*** DATASET CONTENT Section Begins ***
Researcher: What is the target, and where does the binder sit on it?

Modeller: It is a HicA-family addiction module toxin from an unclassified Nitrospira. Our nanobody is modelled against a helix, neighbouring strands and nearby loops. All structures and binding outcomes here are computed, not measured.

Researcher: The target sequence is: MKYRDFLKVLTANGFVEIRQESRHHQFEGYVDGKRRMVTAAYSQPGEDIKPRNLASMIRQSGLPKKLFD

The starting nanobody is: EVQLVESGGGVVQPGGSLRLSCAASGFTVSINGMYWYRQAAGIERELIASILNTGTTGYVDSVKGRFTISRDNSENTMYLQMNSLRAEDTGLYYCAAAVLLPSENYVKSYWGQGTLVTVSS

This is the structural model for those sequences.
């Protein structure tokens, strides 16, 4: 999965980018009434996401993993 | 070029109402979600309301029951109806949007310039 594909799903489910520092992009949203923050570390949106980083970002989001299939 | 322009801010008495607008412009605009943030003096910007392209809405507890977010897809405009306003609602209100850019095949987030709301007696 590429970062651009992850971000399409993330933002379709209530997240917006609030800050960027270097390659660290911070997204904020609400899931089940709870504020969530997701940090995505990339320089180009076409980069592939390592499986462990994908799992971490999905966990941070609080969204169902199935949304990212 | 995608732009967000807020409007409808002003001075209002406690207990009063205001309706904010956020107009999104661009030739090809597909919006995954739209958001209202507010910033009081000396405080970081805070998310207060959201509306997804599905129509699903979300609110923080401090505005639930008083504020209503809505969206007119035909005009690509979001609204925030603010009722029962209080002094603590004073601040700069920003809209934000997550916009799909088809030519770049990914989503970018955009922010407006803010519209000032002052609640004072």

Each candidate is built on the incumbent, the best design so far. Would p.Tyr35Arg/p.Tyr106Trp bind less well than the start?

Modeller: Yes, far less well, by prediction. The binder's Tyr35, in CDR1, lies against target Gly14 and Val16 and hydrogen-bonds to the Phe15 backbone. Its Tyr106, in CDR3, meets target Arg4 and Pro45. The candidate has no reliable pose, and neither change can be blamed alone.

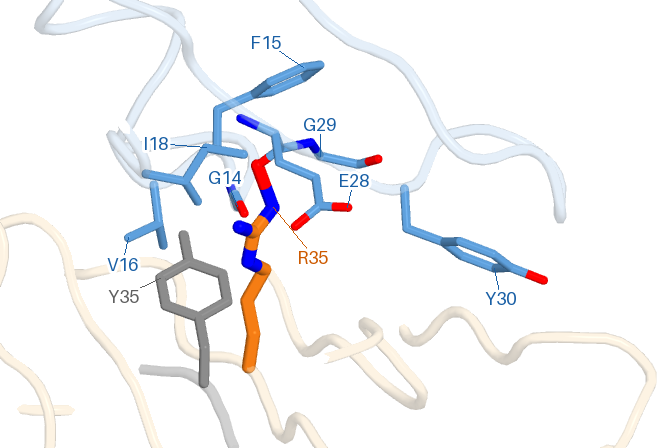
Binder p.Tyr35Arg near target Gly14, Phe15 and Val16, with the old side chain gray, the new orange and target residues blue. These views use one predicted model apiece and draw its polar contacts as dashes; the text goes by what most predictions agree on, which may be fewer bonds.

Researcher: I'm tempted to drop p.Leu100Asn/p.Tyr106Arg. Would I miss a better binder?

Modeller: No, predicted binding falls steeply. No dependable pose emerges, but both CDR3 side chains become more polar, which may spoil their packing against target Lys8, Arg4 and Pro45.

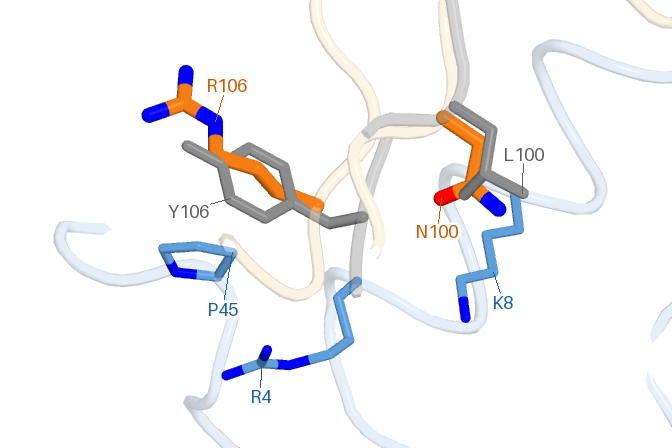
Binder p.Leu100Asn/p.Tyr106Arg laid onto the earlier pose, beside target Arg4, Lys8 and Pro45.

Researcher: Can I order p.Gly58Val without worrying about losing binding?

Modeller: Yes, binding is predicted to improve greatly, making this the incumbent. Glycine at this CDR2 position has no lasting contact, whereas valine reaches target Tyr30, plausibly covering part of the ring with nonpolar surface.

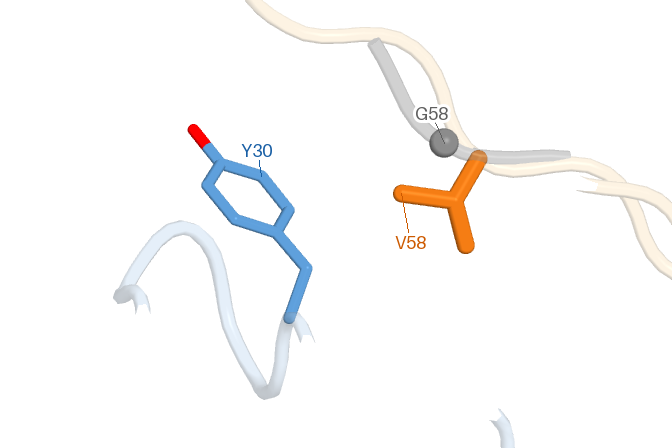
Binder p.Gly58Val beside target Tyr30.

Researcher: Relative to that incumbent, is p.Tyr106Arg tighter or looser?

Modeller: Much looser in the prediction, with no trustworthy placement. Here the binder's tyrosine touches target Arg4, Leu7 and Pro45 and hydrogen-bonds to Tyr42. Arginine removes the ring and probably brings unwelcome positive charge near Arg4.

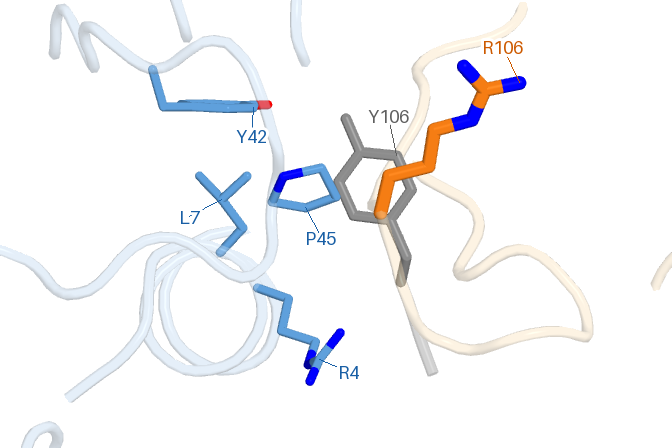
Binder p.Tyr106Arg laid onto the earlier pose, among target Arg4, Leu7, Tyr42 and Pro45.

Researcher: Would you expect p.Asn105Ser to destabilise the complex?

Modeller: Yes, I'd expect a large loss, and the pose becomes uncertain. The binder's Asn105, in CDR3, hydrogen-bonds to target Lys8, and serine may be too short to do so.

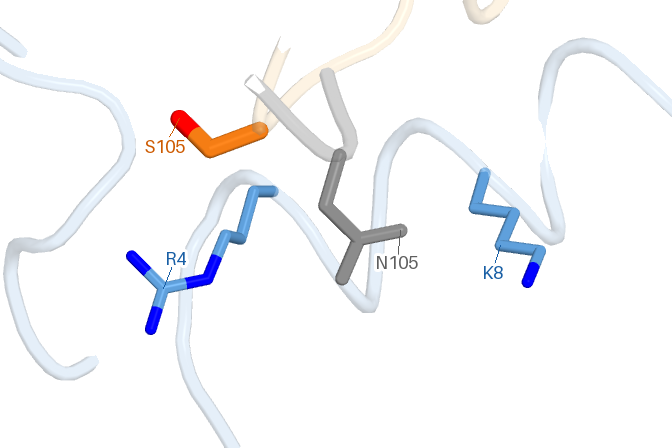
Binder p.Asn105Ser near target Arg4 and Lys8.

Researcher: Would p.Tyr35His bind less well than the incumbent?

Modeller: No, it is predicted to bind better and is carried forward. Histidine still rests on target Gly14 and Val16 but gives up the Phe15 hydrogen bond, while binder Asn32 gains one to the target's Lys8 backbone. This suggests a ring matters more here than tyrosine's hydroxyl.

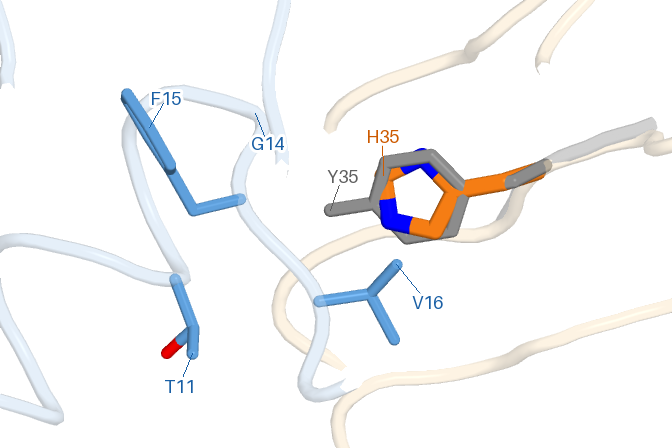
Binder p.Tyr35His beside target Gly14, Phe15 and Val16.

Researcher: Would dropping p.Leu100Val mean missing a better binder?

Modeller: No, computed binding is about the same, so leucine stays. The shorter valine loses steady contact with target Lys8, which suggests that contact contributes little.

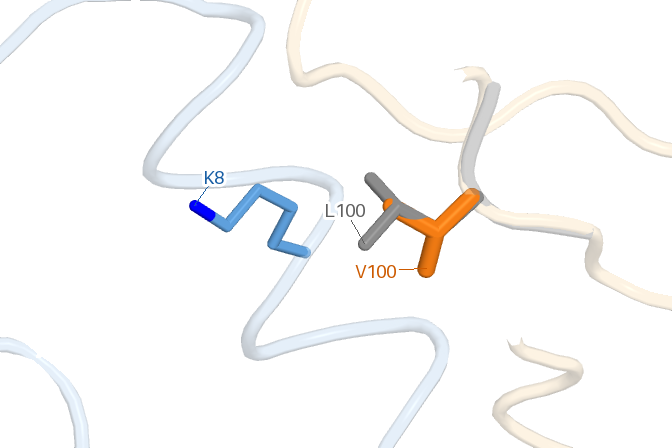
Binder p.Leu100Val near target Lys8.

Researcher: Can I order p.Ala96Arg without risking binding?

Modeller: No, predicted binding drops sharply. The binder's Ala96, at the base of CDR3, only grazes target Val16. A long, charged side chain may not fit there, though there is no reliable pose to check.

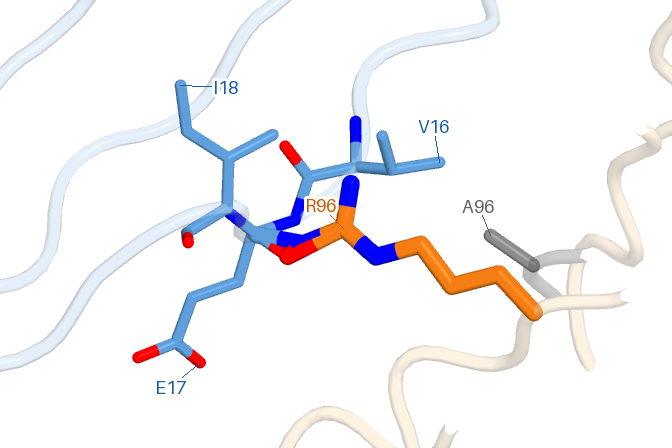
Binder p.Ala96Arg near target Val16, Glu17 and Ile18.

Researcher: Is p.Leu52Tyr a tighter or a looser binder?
*** DATASET CONTENT Section Ends ***
*** DATASET CONTENT Section Begins ***
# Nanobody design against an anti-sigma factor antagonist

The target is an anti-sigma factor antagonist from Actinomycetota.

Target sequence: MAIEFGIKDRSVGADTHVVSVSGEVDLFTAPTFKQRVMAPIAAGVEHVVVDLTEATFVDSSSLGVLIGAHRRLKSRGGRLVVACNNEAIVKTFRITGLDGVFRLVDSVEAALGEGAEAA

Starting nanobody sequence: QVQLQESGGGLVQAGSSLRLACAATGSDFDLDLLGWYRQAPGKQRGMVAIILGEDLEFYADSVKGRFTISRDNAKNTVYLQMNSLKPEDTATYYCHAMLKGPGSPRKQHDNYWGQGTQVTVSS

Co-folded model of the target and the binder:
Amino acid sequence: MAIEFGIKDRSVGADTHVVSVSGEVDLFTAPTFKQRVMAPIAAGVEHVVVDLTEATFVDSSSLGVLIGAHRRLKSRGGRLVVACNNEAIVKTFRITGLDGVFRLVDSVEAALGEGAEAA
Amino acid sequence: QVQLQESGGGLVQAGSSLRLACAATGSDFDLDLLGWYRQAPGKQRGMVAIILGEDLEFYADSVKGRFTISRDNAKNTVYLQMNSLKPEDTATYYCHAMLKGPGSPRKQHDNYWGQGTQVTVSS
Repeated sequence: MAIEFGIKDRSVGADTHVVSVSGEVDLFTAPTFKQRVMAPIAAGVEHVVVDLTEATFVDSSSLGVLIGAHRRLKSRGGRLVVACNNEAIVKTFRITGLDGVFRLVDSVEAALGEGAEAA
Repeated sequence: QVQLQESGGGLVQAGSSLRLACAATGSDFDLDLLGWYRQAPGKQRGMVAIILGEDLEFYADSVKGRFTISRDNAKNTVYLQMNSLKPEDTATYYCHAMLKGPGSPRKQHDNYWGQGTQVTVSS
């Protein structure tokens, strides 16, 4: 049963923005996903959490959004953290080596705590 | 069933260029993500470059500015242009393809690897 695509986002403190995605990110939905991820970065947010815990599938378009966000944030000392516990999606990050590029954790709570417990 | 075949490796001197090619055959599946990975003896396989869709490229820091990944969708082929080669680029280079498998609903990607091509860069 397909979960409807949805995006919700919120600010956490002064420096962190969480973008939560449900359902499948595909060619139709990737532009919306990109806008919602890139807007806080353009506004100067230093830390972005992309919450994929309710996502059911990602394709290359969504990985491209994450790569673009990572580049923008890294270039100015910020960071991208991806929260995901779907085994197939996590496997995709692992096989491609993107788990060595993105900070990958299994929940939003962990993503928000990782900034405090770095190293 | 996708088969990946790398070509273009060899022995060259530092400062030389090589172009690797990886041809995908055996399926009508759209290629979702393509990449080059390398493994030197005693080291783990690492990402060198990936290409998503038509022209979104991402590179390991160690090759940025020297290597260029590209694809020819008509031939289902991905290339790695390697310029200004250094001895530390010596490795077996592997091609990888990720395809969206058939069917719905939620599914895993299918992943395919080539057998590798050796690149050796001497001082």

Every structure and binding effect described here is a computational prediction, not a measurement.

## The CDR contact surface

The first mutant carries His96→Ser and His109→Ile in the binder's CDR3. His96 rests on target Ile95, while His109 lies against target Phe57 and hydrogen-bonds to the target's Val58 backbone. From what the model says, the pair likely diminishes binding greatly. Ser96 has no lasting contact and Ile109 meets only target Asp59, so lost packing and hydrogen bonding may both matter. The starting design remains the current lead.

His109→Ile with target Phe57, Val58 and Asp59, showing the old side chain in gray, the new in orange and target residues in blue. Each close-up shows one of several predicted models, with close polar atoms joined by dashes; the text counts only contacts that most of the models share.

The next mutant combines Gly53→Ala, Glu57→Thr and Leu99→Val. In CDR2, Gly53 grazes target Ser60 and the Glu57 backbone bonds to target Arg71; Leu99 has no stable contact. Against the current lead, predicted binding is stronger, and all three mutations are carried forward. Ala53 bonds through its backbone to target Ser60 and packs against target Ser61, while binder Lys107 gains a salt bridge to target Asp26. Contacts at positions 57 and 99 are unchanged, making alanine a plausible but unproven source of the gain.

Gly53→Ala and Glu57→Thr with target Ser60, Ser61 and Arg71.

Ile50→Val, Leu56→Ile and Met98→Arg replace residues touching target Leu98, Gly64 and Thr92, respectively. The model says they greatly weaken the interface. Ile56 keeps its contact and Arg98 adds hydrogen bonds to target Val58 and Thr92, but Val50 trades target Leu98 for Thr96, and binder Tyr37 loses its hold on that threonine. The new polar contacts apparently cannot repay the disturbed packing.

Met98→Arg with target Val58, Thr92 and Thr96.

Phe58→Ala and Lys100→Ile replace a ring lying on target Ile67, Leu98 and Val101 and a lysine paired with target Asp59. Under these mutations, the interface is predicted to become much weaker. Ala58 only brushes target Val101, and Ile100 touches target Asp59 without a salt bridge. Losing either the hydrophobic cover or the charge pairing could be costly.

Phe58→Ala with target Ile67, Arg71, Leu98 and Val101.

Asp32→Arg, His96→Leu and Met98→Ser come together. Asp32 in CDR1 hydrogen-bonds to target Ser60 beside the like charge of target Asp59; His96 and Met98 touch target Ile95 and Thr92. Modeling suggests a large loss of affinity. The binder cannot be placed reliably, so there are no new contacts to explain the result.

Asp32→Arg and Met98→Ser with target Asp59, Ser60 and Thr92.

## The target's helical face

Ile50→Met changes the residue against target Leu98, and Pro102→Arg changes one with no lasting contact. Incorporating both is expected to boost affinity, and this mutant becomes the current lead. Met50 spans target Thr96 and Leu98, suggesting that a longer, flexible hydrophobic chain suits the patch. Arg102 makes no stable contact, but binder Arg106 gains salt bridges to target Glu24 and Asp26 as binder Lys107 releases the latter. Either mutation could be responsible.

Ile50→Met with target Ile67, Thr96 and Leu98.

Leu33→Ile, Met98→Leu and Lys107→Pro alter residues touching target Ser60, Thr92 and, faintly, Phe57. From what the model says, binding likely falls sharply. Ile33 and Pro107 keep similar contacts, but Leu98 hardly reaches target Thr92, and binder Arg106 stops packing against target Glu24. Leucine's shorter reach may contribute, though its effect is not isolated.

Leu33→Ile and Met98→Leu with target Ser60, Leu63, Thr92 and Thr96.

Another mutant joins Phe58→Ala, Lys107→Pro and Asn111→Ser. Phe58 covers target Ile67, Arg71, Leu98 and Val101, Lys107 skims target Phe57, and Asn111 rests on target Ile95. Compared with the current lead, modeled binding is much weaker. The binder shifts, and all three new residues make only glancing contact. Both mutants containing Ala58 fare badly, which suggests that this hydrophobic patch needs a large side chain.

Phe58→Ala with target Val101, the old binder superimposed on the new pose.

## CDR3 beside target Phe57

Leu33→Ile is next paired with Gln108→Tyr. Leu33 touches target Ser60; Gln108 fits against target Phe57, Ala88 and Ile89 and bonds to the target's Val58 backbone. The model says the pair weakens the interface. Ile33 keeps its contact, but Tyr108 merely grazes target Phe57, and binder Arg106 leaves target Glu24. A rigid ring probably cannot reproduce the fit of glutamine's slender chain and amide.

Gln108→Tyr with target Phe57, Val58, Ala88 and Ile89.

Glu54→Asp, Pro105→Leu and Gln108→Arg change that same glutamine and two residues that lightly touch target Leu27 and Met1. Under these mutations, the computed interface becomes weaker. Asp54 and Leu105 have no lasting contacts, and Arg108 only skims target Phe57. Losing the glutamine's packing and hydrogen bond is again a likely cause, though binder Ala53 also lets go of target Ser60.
*** DATASET CONTENT Section Ends ***
*** DATASET CONTENT Section Begins ***
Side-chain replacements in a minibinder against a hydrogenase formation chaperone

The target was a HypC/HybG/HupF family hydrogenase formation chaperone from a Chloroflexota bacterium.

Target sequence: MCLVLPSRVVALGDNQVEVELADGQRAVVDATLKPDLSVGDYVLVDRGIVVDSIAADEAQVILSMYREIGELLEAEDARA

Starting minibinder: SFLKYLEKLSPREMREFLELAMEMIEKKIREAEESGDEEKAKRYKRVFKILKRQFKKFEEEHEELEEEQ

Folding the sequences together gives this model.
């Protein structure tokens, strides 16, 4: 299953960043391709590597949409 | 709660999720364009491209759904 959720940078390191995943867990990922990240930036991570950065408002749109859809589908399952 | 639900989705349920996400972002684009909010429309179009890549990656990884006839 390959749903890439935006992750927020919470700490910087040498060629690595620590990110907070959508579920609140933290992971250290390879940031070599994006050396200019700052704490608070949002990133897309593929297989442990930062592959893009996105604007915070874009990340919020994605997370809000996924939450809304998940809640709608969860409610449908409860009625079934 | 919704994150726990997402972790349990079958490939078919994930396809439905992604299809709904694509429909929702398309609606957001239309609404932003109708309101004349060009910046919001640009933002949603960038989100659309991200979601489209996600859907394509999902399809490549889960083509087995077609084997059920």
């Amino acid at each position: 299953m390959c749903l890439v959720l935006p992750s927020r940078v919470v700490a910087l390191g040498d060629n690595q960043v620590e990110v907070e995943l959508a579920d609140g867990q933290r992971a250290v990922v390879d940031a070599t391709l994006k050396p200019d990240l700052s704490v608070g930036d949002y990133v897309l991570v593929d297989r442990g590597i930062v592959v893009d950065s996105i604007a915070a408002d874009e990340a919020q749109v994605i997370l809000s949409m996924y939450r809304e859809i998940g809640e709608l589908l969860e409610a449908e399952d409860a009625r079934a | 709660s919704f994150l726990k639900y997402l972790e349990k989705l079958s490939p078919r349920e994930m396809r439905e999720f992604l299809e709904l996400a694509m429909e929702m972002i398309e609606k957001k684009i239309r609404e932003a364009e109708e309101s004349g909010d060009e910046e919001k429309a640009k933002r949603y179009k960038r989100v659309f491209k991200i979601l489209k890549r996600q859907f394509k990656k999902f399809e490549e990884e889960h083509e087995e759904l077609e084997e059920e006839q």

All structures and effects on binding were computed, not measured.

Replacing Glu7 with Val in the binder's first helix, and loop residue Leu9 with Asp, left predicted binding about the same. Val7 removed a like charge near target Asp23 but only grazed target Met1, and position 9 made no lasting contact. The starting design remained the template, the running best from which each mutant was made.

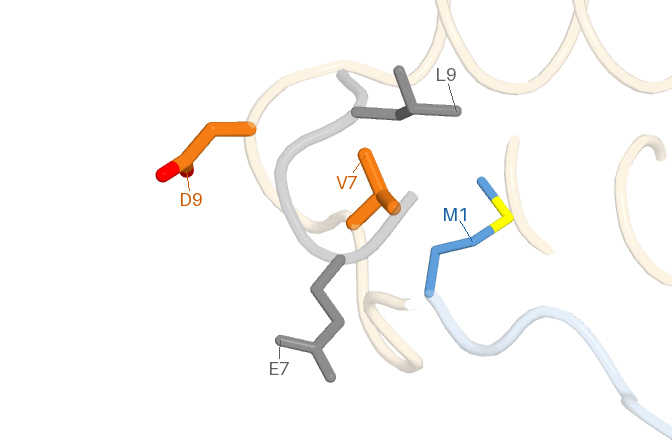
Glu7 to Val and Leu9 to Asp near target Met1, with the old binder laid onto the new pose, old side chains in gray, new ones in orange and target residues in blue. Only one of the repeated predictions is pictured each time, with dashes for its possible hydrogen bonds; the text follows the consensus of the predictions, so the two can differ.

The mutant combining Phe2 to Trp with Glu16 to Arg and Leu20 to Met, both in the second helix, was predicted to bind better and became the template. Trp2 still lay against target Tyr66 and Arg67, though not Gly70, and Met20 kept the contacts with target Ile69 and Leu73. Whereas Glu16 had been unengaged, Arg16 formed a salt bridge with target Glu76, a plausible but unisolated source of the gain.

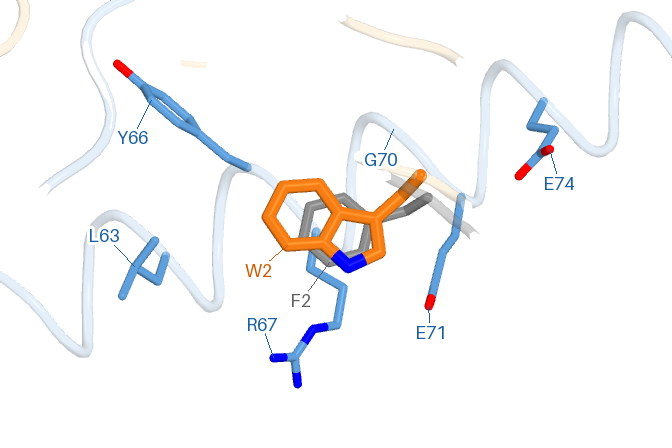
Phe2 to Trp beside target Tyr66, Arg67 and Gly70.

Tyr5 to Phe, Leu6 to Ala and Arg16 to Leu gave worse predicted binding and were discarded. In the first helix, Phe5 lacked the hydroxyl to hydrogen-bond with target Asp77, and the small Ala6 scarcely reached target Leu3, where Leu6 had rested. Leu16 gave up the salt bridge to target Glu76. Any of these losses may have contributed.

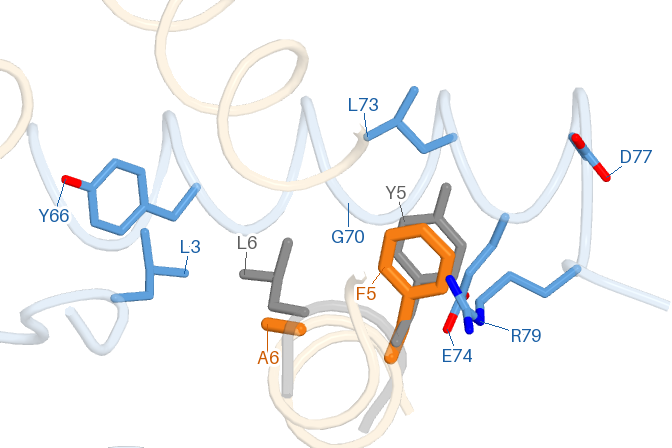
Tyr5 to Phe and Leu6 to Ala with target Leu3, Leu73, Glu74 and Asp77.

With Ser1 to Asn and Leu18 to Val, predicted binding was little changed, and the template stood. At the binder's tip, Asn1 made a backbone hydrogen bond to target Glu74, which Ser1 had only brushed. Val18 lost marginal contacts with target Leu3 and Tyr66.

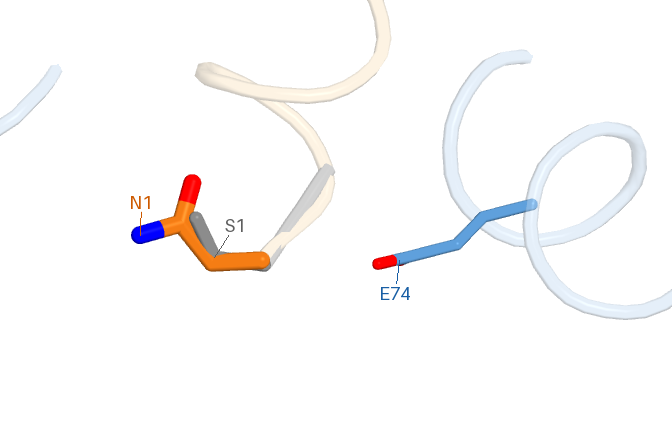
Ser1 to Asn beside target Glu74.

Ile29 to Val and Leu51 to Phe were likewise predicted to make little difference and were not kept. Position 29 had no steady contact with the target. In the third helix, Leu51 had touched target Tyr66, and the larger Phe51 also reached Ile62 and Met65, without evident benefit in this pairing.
*** DATASET CONTENT Section Ends ***
WORK REQUIRED: Starting from the line with "Modeller: No, it" in the records above, repeat each line exactly until you have written the line with "Binder p.Tyr35His beside", then stop; drop the pictures.

YOUR RESPONSE:
Modeller: No, it is predicted to bind better and is carried forward. Histidine still rests on target Gly14 and Val16 but gives up the Phe15 hydrogen bond, while binder Asn32 gains one to the target's Lys8 backbone. This suggests a ring matters more here than tyrosine's hydroxyl.

Binder p.Tyr35His beside target Gly14, Phe15 and Val16.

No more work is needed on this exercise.